Problem description: Your output must be the lines below from the line containing "Should p.Arg57Tyr, p.Ile100Gln" to the line containing "## Design 5: p.Arg35His, p.Arg102Lys", both lines included, reproduced exactly and without pictures.

Entries provided:
────────────────

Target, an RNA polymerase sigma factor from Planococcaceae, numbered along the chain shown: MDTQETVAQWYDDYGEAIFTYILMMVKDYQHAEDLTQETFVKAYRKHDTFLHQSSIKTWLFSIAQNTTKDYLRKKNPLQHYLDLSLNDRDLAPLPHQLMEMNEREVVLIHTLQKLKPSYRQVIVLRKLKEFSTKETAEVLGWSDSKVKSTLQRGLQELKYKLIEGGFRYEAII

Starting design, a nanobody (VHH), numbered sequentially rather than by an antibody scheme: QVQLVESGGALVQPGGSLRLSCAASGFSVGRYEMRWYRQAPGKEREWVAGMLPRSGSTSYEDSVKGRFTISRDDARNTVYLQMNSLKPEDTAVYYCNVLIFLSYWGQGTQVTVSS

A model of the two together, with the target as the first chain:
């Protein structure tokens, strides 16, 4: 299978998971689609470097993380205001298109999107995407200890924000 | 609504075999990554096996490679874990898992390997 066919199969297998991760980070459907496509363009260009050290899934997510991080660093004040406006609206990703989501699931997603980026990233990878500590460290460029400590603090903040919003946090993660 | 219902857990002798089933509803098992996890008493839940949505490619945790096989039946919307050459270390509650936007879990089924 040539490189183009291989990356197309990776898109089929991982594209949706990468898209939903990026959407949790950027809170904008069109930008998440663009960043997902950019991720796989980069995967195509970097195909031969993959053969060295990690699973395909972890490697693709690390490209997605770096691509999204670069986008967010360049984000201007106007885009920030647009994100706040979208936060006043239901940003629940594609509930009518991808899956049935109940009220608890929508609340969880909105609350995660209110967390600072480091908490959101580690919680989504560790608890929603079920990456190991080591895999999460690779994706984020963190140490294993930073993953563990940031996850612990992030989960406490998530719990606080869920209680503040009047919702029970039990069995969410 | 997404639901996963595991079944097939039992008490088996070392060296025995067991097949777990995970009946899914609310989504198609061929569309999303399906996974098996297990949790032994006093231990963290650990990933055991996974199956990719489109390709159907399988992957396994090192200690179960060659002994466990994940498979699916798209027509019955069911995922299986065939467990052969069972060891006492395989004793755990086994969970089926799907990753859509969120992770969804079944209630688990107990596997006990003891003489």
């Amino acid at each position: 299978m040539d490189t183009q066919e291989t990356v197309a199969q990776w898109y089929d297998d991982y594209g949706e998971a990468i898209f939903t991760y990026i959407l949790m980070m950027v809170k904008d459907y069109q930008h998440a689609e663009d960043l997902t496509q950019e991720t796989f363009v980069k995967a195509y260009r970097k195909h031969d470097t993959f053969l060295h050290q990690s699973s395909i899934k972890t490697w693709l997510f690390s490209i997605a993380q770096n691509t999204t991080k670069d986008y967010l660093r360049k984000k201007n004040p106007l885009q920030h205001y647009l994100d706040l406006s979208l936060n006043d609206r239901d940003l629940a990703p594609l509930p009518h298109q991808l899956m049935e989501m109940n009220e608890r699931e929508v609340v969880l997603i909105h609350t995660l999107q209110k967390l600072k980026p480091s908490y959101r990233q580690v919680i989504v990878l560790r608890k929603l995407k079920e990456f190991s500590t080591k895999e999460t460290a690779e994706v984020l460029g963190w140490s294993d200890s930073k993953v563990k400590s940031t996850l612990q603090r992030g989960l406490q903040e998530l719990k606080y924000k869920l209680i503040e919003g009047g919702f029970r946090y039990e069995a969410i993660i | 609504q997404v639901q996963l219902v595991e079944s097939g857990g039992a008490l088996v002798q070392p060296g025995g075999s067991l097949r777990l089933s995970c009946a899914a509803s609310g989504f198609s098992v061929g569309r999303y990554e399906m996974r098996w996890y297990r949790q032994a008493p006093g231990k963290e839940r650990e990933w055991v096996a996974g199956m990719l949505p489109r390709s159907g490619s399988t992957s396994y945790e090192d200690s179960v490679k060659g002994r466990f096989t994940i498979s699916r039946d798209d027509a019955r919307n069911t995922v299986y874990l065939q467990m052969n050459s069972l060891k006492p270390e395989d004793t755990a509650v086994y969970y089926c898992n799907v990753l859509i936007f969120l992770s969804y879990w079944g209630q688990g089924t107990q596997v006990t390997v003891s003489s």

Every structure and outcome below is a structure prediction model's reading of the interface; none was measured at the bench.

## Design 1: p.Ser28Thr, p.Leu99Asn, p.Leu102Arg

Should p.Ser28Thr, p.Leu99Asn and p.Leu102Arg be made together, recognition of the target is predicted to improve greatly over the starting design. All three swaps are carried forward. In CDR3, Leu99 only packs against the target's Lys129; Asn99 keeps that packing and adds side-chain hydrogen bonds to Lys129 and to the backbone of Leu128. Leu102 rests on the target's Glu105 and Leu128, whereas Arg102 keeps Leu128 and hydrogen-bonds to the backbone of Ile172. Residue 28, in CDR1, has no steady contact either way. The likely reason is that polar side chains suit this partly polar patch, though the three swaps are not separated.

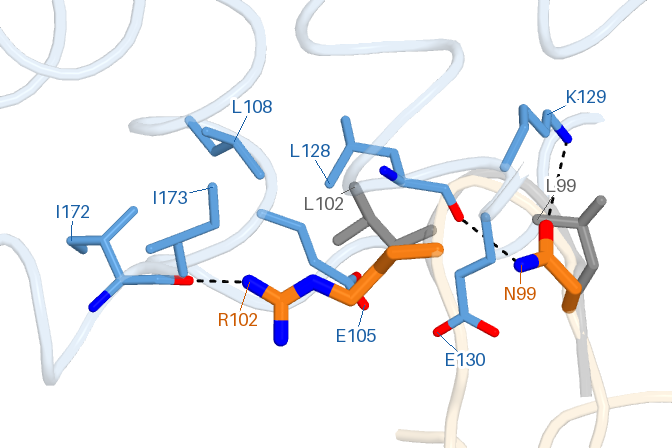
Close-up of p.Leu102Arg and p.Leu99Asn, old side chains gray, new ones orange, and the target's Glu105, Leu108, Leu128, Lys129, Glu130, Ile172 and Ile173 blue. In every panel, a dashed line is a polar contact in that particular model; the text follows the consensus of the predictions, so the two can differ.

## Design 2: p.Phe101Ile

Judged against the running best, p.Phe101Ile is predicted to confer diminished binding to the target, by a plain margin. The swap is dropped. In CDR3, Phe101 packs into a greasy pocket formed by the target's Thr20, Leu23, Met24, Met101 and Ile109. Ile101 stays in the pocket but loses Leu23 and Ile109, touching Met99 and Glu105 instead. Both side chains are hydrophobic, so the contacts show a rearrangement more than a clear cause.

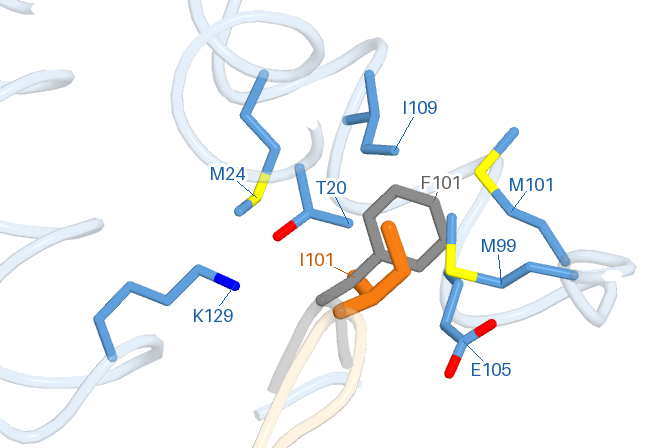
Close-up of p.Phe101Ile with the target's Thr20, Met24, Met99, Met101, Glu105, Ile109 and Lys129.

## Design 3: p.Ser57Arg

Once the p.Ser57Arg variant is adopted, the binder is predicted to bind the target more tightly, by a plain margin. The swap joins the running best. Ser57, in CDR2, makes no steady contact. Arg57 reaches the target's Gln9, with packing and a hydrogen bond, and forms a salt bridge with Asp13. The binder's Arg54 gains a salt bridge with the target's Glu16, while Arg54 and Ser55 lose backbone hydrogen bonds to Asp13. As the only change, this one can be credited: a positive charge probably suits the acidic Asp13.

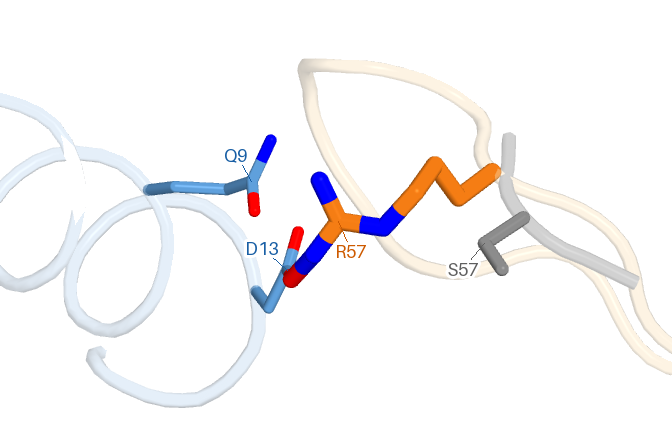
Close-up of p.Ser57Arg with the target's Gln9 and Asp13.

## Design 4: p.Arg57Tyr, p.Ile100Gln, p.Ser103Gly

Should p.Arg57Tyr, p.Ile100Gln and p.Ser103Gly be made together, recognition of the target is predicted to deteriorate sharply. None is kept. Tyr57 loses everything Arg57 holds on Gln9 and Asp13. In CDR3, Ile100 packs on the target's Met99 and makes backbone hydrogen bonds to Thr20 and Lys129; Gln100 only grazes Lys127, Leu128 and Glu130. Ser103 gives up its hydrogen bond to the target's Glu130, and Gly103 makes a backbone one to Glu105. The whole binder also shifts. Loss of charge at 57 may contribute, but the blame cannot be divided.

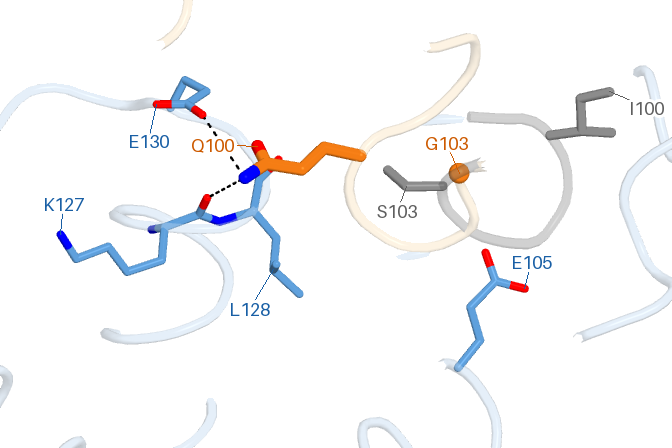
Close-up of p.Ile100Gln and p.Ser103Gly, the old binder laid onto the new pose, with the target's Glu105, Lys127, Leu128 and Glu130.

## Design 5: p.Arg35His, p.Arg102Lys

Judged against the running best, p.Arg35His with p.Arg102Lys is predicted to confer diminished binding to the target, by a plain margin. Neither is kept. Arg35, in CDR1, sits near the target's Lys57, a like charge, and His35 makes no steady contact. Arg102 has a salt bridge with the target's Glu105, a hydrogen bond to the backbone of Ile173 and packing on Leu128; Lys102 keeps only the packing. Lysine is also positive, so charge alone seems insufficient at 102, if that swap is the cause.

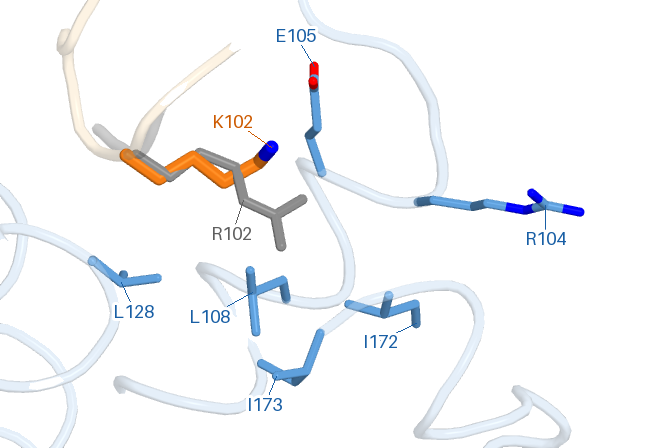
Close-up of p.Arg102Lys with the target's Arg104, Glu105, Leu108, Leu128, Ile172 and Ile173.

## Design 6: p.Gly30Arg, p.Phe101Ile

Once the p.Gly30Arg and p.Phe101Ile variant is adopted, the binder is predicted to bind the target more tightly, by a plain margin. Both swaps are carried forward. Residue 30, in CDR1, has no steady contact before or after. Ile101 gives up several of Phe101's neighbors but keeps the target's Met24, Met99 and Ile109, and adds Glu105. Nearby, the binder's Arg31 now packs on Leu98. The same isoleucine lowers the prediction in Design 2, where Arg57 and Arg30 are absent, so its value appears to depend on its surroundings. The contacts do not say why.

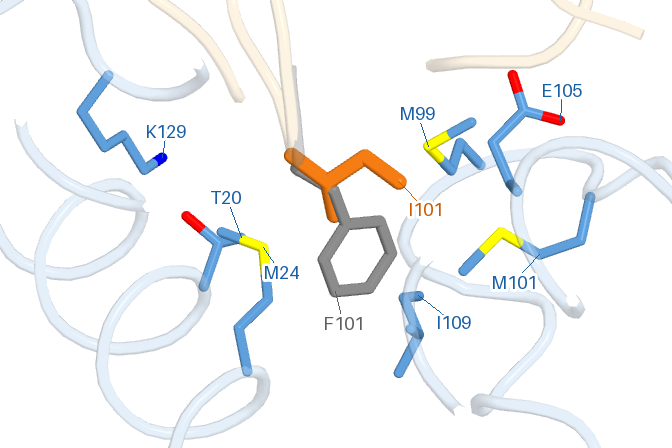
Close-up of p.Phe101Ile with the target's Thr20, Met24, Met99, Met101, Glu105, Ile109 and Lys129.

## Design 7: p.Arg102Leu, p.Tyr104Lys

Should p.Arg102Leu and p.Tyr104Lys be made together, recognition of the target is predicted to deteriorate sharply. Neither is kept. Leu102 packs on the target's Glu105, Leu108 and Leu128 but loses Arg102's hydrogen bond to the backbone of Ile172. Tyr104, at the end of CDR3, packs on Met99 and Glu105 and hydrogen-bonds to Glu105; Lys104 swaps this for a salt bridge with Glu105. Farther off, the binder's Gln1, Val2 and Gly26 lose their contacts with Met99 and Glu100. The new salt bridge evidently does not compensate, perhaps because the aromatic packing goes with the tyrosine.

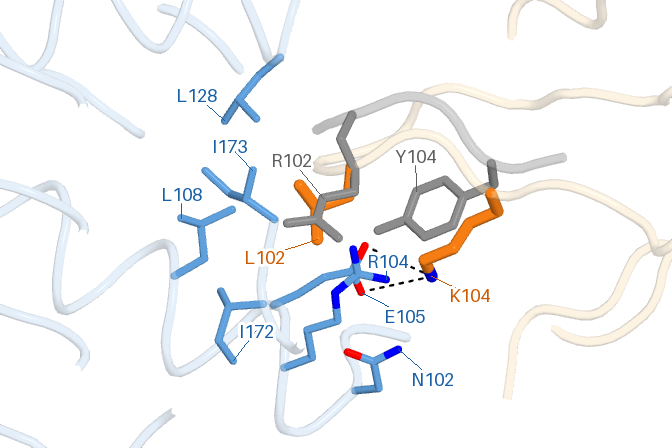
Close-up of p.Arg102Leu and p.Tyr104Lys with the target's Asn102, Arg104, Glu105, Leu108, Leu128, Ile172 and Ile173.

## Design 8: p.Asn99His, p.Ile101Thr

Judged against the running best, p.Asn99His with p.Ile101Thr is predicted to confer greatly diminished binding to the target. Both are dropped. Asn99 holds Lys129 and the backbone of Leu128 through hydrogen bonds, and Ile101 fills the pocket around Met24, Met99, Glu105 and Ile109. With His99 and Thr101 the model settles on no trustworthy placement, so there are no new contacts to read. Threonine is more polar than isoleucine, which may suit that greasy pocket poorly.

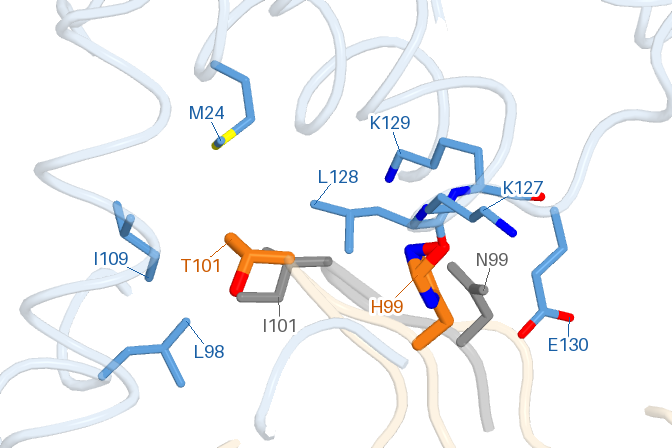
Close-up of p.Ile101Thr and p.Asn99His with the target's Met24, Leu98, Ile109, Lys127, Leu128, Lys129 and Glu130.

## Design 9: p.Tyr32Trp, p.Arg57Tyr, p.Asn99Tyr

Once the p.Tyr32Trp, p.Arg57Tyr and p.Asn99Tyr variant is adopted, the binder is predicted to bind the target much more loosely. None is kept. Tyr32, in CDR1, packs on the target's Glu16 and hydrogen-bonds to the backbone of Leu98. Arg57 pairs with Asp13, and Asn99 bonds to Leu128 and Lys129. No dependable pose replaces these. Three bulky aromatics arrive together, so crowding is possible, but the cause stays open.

────────────────

Exercise output:
Should p.Arg57Tyr, p.Ile100Gln and p.Ser103Gly be made together, recognition of the target is predicted to deteriorate sharply. None is kept. Tyr57 loses everything Arg57 holds on Gln9 and Asp13. In CDR3, Ile100 packs on the target's Met99 and makes backbone hydrogen bonds to Thr20 and Lys129; Gln100 only grazes Lys127, Leu128 and Glu130. Ser103 gives up its hydrogen bond to the target's Glu130, and Gly103 makes a backbone one to Glu105. The whole binder also shifts. Loss of charge at 57 may contribute, but the blame cannot be divided.

Close-up of p.Ile100Gln and p.Ser103Gly, the old binder laid onto the new pose, with the target's Glu105, Lys127, Leu128 and Glu130.

## Design 5: p.Arg35His, p.Arg102Lys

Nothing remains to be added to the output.